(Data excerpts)
>>>>>

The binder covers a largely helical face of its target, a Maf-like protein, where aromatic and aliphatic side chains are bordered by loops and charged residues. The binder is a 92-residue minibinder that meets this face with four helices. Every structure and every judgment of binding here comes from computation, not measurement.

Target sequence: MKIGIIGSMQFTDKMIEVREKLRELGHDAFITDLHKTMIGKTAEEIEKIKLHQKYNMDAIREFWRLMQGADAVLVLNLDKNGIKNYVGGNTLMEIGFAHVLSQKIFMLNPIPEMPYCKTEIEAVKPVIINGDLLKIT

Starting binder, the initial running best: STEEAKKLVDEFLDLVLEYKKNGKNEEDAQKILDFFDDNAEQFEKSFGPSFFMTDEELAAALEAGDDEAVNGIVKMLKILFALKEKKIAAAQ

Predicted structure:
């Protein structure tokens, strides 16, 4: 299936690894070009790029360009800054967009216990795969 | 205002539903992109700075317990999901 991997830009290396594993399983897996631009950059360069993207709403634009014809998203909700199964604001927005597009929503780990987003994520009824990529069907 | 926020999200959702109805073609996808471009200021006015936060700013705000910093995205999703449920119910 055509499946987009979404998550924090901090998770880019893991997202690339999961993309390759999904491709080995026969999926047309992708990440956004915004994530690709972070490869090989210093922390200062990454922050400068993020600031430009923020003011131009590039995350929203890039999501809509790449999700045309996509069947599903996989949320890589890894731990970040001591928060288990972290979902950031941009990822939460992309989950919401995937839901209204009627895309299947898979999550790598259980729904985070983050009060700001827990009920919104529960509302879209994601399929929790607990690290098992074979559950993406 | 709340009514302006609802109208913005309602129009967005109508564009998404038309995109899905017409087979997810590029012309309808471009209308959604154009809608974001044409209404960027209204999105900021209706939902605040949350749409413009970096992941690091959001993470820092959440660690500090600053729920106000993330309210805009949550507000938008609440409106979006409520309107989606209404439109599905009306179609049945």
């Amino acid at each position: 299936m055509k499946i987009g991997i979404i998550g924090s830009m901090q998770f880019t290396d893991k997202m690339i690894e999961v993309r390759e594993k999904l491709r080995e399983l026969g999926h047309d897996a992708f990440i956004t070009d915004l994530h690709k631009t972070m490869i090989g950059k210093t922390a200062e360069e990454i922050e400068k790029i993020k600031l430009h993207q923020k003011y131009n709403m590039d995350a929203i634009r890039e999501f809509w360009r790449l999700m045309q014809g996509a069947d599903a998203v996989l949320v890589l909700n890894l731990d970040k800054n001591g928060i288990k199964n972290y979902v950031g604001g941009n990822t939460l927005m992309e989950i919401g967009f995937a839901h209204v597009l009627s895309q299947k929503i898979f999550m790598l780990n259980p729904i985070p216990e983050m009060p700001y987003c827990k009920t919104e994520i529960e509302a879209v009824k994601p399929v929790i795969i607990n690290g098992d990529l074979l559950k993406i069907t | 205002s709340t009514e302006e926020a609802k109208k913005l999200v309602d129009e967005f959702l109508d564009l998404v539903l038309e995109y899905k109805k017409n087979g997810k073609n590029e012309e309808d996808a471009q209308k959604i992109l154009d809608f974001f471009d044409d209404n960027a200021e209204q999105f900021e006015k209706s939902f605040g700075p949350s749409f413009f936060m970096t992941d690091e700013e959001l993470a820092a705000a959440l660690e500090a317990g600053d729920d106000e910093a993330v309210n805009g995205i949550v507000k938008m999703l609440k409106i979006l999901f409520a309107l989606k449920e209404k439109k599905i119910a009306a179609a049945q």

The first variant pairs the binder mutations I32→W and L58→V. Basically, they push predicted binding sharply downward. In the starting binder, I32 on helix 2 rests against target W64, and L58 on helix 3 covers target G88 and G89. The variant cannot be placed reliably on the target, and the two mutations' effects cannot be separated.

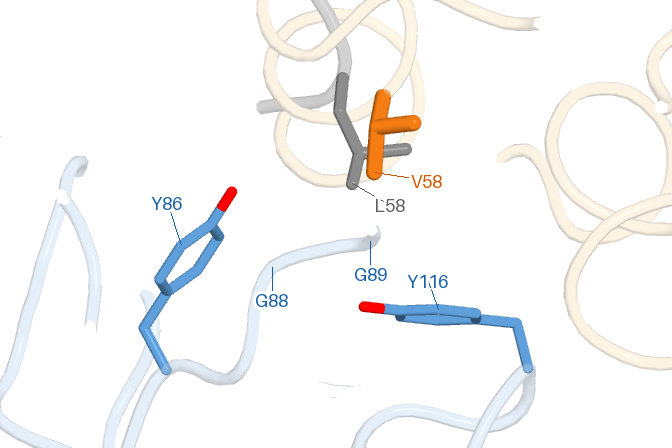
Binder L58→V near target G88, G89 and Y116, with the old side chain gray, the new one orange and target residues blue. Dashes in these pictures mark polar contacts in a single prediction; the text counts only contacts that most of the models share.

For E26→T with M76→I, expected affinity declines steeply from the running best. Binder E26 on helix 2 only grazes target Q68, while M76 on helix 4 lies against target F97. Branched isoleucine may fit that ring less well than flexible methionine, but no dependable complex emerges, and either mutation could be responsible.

<<<<<

Among the lines above, find those containing the word "running" and copy each.

Starting binder, the initial running best: STEEAKKLVDEFLDLVLEYKKNGKNEEDAQKILDFFDDNAEQFEKSFGPSFFMTDEELAAALEAGDDEAVNGIVKMLKILFALKEKKIAAAQ
For E26→T with M76→I, expected affinity declines steeply from the running best. Binder E26 on helix 2 only grazes target Q68, while M76 on helix 4 lies against target F97. Branched isoleucine may fit that ring less well than flexible methionine, but no dependable complex emerges, and either mutation could be responsible.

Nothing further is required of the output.